— Activity —
Give again, word for word, every line in the entries below from the line with "# Shaping a" up to and including the line with "A tryptophan on", and no other line.

— Records supplied —
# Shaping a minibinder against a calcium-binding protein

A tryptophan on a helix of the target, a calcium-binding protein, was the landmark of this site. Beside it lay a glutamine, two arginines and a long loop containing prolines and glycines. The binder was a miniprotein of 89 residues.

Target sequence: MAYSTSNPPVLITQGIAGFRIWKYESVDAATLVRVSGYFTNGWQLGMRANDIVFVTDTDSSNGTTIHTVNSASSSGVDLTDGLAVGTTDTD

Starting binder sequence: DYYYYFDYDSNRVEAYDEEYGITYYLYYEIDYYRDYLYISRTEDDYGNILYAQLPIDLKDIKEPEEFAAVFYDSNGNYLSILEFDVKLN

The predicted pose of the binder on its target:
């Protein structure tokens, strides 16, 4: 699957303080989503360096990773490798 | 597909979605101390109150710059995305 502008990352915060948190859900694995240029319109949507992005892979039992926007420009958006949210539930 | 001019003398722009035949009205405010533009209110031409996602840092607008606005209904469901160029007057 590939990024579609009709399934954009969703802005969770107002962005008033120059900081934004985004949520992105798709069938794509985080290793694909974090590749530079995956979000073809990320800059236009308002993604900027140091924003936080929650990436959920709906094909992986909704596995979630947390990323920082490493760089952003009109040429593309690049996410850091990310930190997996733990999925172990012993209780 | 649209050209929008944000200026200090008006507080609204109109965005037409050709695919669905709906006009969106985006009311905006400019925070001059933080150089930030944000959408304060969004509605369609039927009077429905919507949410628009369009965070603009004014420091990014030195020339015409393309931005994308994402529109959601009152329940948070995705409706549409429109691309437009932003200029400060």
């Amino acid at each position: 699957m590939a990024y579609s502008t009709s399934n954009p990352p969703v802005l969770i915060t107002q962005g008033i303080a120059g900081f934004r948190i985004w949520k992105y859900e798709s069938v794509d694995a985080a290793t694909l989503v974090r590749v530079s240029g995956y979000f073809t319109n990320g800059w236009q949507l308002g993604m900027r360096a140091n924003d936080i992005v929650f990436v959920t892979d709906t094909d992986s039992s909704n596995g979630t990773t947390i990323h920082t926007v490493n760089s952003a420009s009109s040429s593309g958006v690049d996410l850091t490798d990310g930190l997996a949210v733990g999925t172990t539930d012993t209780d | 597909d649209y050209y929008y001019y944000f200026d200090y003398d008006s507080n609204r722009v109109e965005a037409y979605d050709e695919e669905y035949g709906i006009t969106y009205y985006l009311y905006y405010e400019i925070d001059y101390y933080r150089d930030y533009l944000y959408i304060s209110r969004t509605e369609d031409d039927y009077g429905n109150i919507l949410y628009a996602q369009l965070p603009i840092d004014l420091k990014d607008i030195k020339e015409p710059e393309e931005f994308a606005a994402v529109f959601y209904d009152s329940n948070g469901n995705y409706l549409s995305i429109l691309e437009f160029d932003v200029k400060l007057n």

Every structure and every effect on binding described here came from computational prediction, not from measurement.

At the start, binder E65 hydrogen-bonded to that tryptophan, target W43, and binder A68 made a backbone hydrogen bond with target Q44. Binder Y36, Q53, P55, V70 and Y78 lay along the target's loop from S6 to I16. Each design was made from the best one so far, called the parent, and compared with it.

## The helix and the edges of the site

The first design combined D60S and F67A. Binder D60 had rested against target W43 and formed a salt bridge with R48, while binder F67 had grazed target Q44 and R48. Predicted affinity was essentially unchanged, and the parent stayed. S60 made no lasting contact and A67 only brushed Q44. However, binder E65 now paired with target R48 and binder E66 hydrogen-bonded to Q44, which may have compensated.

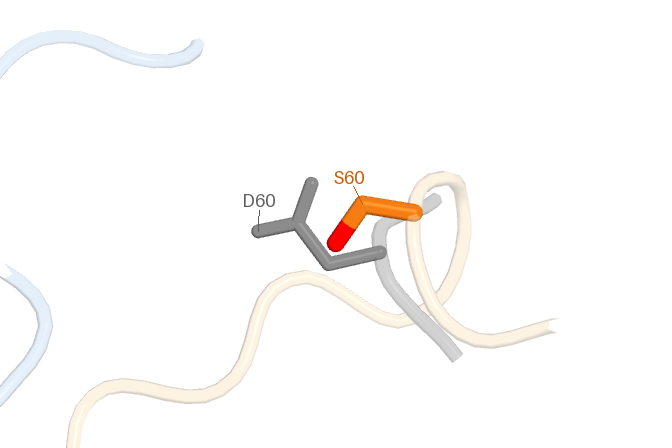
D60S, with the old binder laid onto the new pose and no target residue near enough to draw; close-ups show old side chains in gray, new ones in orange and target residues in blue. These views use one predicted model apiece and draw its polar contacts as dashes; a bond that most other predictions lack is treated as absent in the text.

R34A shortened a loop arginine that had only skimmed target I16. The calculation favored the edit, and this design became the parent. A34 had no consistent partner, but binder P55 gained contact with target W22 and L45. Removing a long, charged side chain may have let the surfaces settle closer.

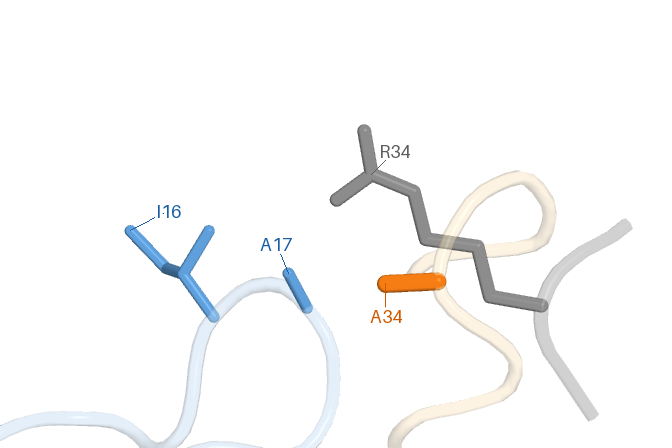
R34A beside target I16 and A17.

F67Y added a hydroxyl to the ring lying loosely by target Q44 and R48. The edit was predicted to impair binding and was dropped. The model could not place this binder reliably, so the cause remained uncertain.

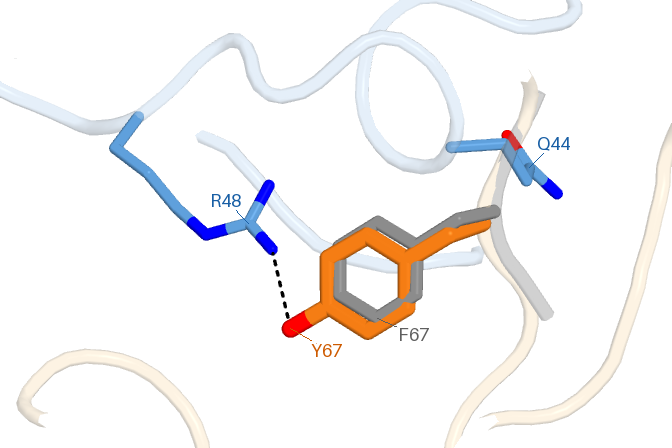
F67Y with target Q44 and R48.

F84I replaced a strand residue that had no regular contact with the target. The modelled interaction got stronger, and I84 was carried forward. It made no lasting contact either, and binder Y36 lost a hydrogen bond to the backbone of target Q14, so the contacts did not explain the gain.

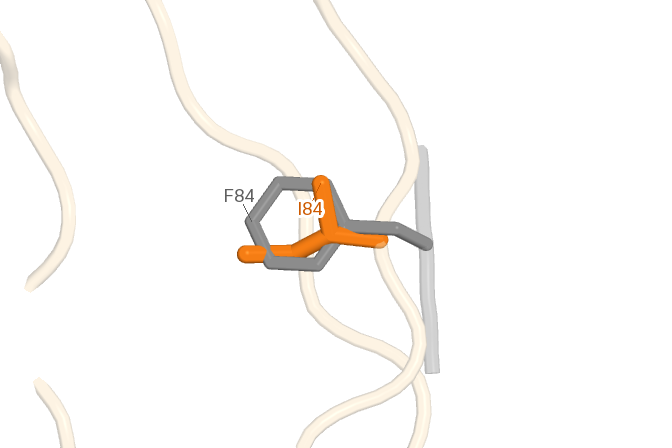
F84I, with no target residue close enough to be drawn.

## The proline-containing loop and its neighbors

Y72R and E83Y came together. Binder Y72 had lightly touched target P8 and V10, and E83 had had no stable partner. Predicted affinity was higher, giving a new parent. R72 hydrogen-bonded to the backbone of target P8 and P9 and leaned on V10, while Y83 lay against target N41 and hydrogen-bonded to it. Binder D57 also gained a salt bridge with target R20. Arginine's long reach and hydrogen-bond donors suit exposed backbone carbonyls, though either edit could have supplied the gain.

* * *

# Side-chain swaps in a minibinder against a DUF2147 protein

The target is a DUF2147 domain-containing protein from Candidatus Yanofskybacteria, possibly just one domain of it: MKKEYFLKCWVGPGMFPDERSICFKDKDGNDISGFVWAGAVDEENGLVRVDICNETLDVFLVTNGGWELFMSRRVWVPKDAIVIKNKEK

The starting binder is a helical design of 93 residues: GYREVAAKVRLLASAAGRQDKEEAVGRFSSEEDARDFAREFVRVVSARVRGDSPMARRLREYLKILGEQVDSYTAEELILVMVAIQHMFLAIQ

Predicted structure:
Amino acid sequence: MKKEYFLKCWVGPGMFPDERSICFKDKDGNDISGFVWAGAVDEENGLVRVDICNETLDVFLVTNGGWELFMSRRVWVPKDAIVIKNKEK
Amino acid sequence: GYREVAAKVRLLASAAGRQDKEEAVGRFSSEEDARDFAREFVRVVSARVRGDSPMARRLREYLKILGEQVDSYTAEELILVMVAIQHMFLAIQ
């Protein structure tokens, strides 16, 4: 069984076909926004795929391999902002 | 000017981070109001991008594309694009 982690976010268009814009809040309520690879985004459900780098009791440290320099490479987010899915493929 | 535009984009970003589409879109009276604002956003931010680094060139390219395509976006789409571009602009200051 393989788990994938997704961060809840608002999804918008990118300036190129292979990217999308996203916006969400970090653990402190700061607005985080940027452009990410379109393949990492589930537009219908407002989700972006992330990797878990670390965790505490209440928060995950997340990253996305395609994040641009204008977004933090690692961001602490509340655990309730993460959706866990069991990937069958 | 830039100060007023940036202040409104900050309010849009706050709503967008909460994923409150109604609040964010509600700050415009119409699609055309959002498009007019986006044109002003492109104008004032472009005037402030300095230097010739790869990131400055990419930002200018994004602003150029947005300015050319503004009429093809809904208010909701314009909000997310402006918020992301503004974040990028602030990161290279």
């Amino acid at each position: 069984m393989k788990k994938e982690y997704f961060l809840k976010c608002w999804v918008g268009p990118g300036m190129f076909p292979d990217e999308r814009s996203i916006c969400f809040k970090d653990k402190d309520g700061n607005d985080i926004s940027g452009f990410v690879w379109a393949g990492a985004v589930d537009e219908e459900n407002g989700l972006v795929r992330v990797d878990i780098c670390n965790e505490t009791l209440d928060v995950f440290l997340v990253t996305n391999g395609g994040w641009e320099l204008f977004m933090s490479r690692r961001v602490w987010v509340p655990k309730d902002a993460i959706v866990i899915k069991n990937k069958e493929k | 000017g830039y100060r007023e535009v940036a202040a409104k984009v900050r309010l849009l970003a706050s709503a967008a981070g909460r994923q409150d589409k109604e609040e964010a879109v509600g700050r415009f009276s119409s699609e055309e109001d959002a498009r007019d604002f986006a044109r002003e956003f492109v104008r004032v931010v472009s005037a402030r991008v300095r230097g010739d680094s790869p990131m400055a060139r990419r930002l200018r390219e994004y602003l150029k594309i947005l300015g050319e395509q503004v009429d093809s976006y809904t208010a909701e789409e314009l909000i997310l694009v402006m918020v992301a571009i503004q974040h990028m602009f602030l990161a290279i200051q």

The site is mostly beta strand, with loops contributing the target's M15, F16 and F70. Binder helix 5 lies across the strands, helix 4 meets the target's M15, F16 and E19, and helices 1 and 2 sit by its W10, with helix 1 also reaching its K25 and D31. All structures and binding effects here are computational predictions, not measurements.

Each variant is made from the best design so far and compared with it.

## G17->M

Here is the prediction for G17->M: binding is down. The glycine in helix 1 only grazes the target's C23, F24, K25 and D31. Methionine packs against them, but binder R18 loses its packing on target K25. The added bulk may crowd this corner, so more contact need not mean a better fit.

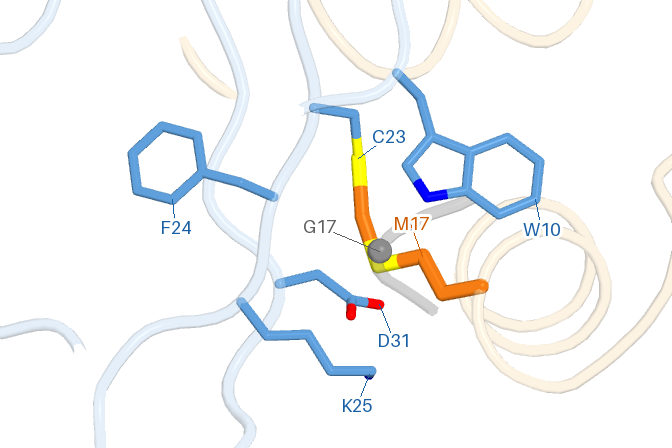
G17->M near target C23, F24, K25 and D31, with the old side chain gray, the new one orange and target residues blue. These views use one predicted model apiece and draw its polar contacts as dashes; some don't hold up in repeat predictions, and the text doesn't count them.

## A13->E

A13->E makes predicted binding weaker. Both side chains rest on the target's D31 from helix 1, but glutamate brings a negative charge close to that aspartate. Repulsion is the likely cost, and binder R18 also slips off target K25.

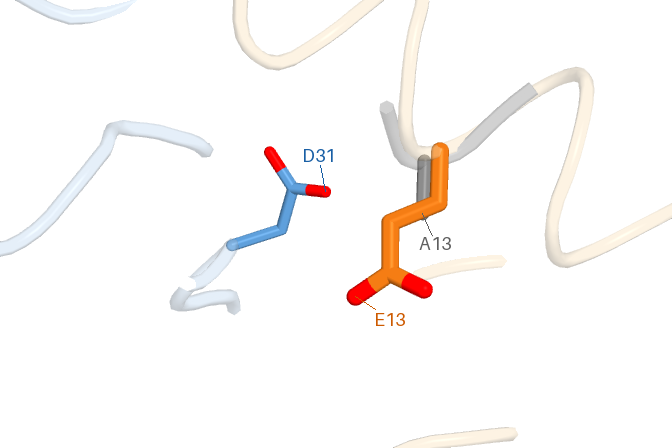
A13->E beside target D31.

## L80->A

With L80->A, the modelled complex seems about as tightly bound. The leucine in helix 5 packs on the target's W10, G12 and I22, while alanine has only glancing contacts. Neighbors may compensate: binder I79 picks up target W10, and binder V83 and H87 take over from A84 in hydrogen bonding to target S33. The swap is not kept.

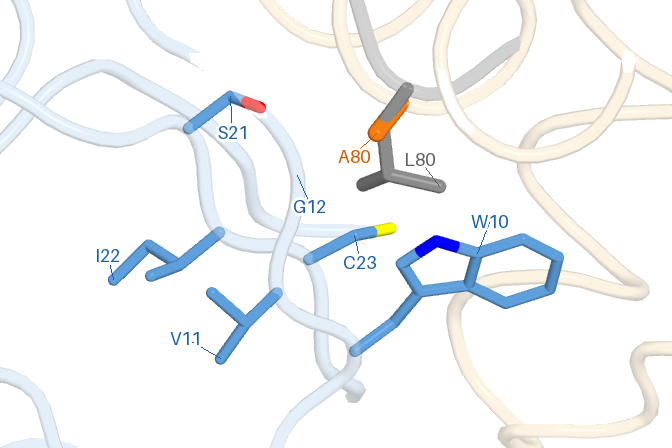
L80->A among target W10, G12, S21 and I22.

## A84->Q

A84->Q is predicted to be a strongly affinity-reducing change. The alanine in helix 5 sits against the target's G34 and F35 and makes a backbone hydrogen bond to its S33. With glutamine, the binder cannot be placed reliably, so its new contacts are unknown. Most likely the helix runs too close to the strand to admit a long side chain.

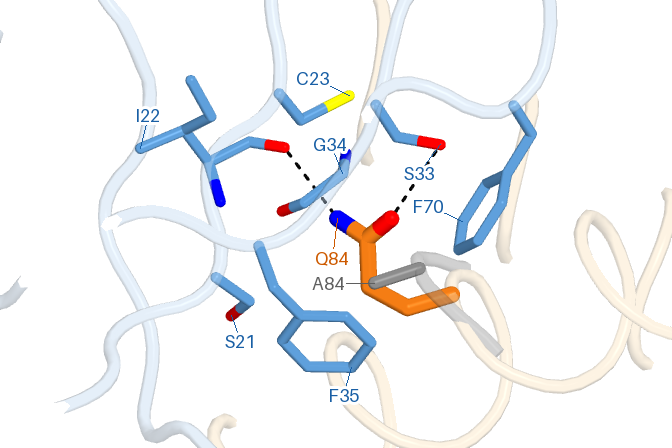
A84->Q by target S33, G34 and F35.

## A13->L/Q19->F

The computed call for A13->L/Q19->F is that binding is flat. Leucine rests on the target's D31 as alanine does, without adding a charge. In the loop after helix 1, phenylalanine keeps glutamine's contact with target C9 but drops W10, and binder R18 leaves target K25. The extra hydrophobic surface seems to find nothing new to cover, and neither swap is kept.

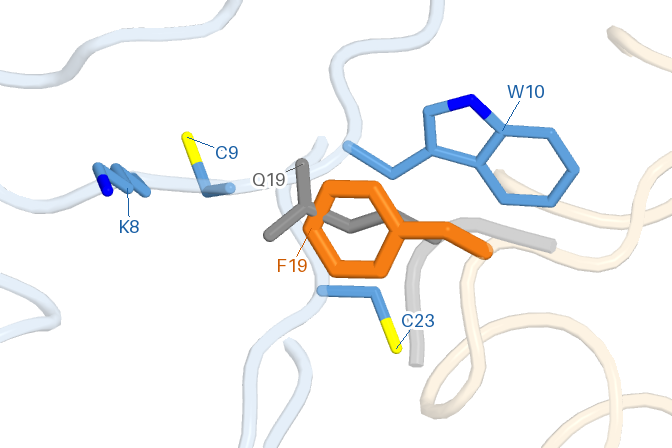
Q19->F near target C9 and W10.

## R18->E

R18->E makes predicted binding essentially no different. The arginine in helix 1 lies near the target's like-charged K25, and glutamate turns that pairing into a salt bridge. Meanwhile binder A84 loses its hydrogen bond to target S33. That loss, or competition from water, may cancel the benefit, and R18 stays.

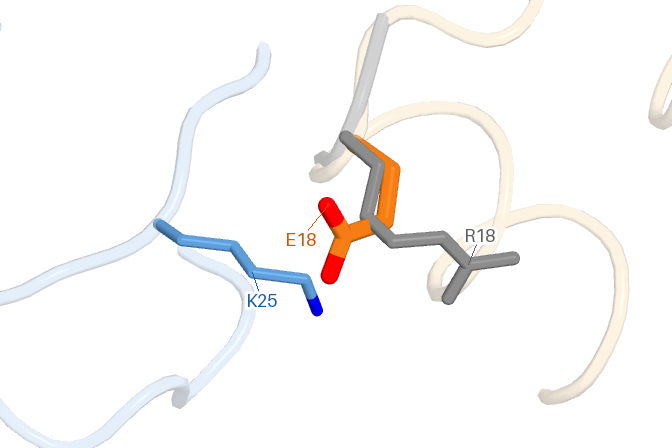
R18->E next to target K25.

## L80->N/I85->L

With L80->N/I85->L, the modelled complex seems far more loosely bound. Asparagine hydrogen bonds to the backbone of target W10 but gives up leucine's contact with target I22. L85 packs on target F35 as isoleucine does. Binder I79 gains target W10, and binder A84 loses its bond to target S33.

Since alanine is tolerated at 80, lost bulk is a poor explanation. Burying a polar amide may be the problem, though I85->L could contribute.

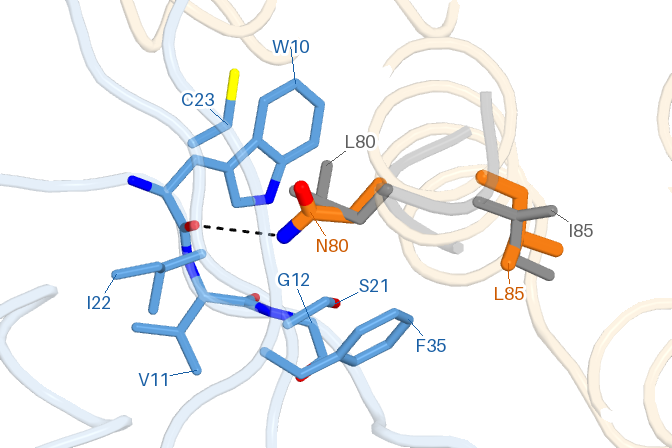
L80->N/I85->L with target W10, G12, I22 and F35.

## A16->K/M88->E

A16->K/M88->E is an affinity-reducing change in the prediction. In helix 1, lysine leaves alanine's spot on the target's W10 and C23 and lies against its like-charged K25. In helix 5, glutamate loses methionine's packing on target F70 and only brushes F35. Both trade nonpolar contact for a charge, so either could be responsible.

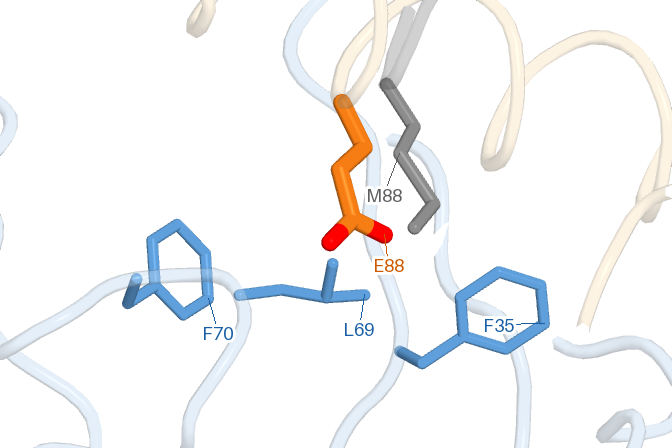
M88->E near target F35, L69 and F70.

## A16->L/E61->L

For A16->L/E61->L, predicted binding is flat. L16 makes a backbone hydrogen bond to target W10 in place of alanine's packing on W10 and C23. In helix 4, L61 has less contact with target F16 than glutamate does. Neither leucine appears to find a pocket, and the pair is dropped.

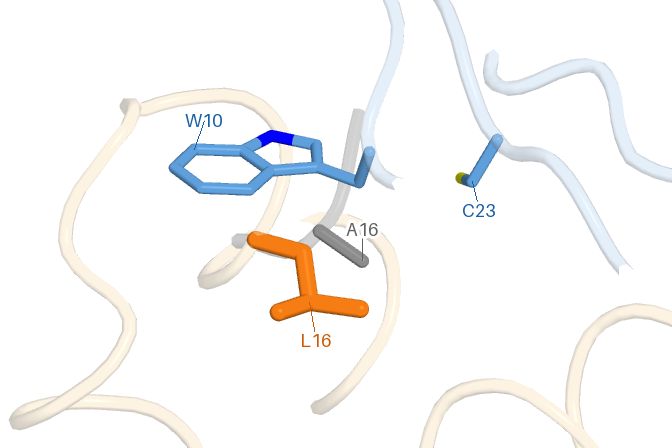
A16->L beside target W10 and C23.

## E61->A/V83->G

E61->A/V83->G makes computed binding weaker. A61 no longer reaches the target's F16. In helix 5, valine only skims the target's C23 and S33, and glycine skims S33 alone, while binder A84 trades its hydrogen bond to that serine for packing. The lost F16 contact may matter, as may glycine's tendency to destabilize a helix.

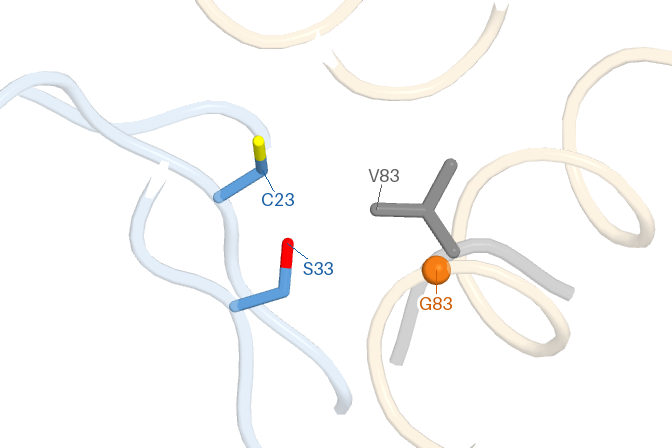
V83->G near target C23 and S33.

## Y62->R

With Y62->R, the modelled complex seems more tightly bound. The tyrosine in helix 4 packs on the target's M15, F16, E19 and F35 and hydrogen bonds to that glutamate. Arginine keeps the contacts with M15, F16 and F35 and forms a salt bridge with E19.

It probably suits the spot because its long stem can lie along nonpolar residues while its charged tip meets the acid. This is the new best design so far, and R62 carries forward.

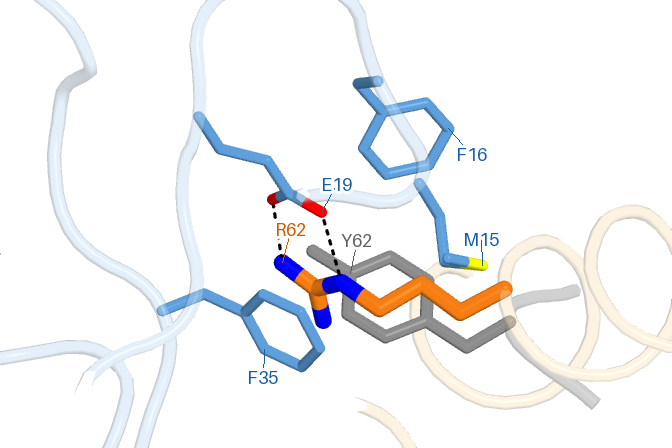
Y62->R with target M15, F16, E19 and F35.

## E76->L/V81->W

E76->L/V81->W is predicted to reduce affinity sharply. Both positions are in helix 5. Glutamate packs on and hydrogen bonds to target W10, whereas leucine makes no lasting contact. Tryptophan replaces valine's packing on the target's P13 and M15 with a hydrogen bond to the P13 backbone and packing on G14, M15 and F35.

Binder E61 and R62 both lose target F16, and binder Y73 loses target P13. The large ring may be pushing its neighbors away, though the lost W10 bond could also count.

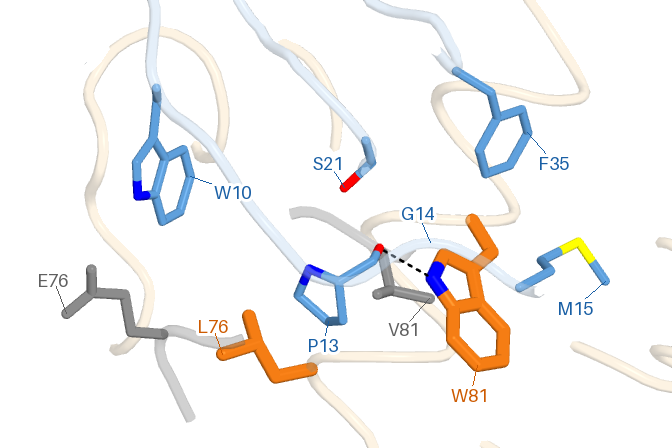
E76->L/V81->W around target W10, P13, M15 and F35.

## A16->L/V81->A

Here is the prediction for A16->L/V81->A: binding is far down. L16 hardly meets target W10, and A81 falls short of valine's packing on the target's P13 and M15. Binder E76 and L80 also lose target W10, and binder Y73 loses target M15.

— Answer for this exercise —
# Shaping a minibinder against a calcium-binding protein

A tryptophan on a helix of the target, a calcium-binding protein, was the landmark of this site. Beside it lay a glutamine, two arginines and a long loop containing prolines and glycines. The binder was a miniprotein of 89 residues.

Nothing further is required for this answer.